Si bien el programa de braceros de 1942 a 1964 tuvo poco impacto, durante un periodo de tolerancia tácita, entre 1965 y 1986, la migración siguió creciendo. Con la firma del Tratado de Libre Comercio se buscó también frenar el flujo migratorio de indocumentados, explicó, al dar una visión diferente de dicho acuerdo a la que se ha manejado desde hace una década, cuando inició su vigencia.

Invitado por las coordinaciones de Docencia y del Doctorado en Ciencias Sociales de El Colegio Mexiquense, A. C., en el ciclo de conferencias de inicio de cursos de la segunda promoción de estudiantes, Alba Hernández ofreció abundantes datos estadísticos del crecimiento de la migración y se detuvo en el análisis de la parálisis negociadora sobre el tema desde el atentado a las torres gemelas.

Recientemente integrado al Consejo Consultivo del Instituto Nacional de Migración, el especialista se pronunció porque las negociaciones con Estados Unidos partan de una posición congruente del gobierno mexicano ante el fenómeno migratorio e incluyan un esfuerzo por ordenarlo, así como la exigencia de respeto a los derechos de los migrantes y la definición de agendas que vinculen desarrollo con migración y seguridad con movilidad.

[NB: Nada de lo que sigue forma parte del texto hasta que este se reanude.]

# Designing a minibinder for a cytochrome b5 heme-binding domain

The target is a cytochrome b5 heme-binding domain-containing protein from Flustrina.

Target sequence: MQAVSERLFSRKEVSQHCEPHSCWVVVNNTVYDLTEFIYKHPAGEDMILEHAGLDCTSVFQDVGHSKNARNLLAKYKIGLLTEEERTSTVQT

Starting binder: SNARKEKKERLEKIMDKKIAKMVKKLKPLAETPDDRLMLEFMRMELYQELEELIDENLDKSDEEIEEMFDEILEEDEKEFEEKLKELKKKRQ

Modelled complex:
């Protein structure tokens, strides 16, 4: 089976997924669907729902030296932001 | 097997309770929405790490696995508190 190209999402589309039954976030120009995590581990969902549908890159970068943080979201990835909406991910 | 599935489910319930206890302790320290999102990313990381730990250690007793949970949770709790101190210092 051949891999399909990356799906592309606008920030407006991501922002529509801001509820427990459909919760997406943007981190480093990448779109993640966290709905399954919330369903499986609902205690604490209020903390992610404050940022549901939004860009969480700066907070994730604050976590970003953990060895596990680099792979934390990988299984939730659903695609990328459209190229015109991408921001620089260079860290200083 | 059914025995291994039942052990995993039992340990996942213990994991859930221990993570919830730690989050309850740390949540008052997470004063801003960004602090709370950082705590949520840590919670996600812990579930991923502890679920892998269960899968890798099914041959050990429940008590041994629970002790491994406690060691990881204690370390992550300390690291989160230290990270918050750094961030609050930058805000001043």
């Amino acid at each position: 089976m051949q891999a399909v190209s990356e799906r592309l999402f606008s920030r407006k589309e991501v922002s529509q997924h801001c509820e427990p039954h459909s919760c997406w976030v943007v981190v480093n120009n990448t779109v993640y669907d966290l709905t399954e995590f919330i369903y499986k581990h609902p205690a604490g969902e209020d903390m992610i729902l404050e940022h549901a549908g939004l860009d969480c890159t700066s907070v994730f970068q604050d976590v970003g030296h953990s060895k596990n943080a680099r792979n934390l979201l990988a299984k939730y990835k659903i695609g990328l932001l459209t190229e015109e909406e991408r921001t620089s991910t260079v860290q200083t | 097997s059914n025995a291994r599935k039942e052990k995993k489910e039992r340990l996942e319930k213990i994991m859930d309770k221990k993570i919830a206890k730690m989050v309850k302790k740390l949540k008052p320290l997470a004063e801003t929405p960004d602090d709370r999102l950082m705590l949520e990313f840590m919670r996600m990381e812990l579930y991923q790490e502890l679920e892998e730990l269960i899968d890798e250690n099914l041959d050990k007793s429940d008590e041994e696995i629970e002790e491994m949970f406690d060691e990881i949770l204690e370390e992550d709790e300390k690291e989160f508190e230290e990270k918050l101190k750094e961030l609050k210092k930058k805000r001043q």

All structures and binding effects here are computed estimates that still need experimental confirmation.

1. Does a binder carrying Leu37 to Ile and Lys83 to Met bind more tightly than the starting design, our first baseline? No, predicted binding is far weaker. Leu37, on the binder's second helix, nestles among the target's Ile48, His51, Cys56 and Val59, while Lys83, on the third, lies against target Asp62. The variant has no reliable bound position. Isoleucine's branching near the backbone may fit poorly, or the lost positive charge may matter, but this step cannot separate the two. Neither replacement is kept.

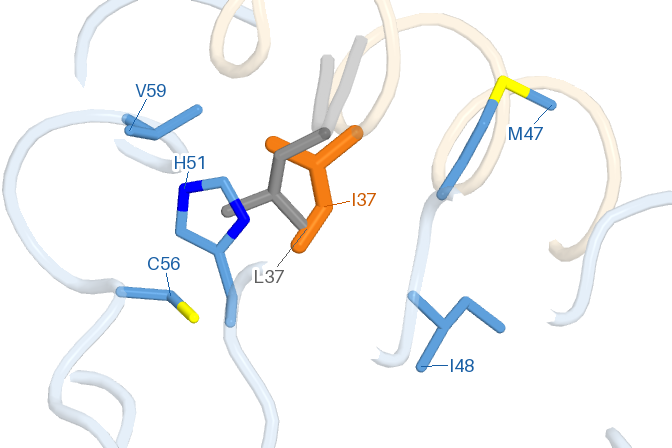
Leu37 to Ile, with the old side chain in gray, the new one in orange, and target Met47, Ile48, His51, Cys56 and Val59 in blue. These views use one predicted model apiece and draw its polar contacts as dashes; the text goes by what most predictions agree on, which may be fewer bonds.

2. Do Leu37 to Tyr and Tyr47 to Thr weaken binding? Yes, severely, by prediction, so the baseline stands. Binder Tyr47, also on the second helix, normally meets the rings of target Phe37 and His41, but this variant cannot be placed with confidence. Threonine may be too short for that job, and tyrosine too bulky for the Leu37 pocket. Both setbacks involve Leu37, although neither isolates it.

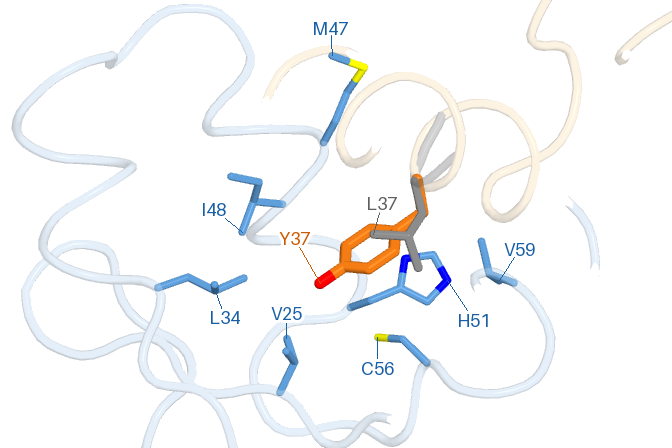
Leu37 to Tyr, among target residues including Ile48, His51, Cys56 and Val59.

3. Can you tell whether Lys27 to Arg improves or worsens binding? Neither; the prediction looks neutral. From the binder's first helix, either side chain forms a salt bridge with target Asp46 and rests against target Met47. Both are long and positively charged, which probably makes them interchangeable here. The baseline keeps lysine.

Recordó que en 1986 Estados Unidos puso gradualmente en práctica políticas parciales de regularización y un programa de requerimiento de trabajadores mexicanos, siempre y cuando su economía lo requiriera; sin embargo, advirtió, ni entonces ni ahora, ante un proceso de recesión el fenómeno migratorio se frenaría, como lo señalan los datos de los últimos tres años.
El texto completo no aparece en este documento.